The Vienna-based Agency said circulation of the document is restricted “and unless the IAEA Board of Governors and Security Council decide otherwise, the Agency cannot authorize its release to the public.”

The report was simultaneously sent to the Agency´s member States and to the Security Council in New York on Friday afternoon.

The document responds to a request made by the Security Council on 29 March, when it asked IAEA chief Mohamed ElBaradei to report in 30 days “on the process of Iranian compliance with the steps required by the IAEA Board, to the IAEA Board of Governors and in parallel to the Security Council for its consideration.”

Iran has been called on to re-establish full and sustained suspension of all enrichment-related and reprocessing activities, including research and development, to be verified by the Agency. The IAEA Board has also asked Tehran to reconsider the construction of a research reactor moderated by heavy water.

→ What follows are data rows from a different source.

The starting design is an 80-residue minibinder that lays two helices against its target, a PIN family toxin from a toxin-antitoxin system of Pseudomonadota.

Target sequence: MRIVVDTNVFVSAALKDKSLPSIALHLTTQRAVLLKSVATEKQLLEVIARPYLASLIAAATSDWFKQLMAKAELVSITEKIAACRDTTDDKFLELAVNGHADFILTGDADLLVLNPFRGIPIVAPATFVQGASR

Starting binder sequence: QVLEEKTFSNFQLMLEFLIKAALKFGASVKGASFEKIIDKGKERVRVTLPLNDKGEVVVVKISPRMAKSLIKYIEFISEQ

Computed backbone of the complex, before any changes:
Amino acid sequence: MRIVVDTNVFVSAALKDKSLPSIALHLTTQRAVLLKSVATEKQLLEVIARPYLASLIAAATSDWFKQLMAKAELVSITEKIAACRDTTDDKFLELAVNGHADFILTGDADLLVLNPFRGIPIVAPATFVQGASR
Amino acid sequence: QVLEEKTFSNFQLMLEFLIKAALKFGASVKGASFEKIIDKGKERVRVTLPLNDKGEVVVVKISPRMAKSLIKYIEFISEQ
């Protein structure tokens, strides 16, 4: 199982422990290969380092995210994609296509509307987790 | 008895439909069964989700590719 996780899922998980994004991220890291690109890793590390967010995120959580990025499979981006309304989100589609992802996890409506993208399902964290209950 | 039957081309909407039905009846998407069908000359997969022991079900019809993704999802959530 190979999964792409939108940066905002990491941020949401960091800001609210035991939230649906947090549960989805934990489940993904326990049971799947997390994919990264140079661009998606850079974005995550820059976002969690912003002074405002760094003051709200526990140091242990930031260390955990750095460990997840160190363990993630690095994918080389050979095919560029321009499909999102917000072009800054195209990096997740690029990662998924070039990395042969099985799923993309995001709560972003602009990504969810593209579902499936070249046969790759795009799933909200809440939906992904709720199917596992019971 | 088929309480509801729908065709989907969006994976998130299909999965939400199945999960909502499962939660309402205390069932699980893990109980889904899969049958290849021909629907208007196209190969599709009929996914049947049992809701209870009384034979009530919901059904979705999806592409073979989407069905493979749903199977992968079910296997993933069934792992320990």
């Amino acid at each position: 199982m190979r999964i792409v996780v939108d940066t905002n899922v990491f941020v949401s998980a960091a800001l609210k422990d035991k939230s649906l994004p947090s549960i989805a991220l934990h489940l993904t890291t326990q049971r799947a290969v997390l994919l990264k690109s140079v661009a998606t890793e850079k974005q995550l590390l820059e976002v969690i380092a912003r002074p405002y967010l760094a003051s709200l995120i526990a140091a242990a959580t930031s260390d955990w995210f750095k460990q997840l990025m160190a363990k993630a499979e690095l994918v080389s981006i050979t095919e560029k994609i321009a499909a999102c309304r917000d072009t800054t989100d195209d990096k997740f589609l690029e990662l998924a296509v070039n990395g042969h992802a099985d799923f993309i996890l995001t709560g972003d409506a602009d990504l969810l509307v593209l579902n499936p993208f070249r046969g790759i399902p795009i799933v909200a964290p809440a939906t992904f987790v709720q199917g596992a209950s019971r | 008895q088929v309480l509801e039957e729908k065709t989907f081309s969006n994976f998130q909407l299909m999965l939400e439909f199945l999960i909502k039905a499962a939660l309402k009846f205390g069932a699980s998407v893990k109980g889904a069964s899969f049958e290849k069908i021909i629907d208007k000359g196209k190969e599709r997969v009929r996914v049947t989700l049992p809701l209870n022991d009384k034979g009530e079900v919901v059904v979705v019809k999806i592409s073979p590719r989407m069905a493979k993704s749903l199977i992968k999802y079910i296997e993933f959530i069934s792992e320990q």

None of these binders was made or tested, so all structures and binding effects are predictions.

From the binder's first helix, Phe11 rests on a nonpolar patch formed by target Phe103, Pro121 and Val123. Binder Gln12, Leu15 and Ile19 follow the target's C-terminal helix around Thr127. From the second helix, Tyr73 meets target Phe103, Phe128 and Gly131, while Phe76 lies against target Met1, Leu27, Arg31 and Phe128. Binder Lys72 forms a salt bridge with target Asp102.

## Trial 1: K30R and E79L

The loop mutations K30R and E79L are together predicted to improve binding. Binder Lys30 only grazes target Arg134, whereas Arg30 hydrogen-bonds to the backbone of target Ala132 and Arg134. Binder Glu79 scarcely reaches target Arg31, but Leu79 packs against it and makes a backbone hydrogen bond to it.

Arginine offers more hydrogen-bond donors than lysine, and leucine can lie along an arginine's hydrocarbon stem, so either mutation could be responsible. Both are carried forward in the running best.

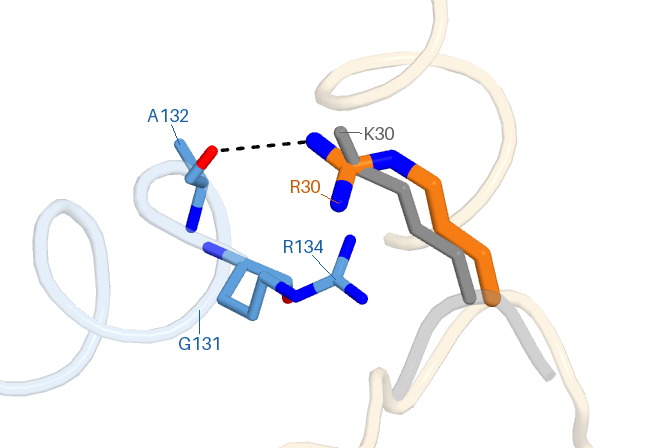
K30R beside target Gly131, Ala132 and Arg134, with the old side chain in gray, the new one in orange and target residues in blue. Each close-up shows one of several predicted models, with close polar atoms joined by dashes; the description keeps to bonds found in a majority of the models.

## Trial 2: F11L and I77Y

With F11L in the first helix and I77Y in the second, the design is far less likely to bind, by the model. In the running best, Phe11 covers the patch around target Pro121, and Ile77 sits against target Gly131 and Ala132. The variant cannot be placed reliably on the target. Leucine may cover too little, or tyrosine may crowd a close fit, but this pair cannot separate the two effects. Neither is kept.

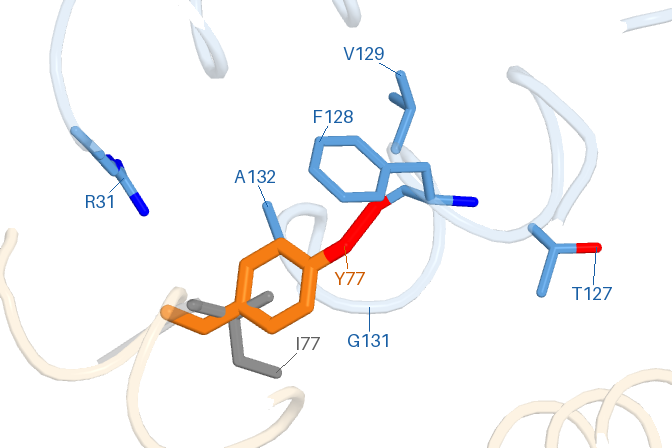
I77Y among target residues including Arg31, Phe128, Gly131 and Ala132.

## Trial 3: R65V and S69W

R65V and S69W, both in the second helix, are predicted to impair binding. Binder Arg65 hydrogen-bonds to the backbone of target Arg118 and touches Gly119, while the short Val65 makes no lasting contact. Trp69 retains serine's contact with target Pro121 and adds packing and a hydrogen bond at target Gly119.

Other requirements put forward by the Board in a resolution adopted in February call for Iran to ratify and implement the Additional Protocol and, pending ratification, continue to act in accordance with its provisions. In December 2003, Iran signed the Additional Protocol, which grants the IAEA expanded rights of access to information and sites, as well as additional authority to use the most advanced technologies during the verification process.

In 2003, it was discovered that Iran had carried out secret nuclear activities for 18 years in breach of its obligations under the NPT.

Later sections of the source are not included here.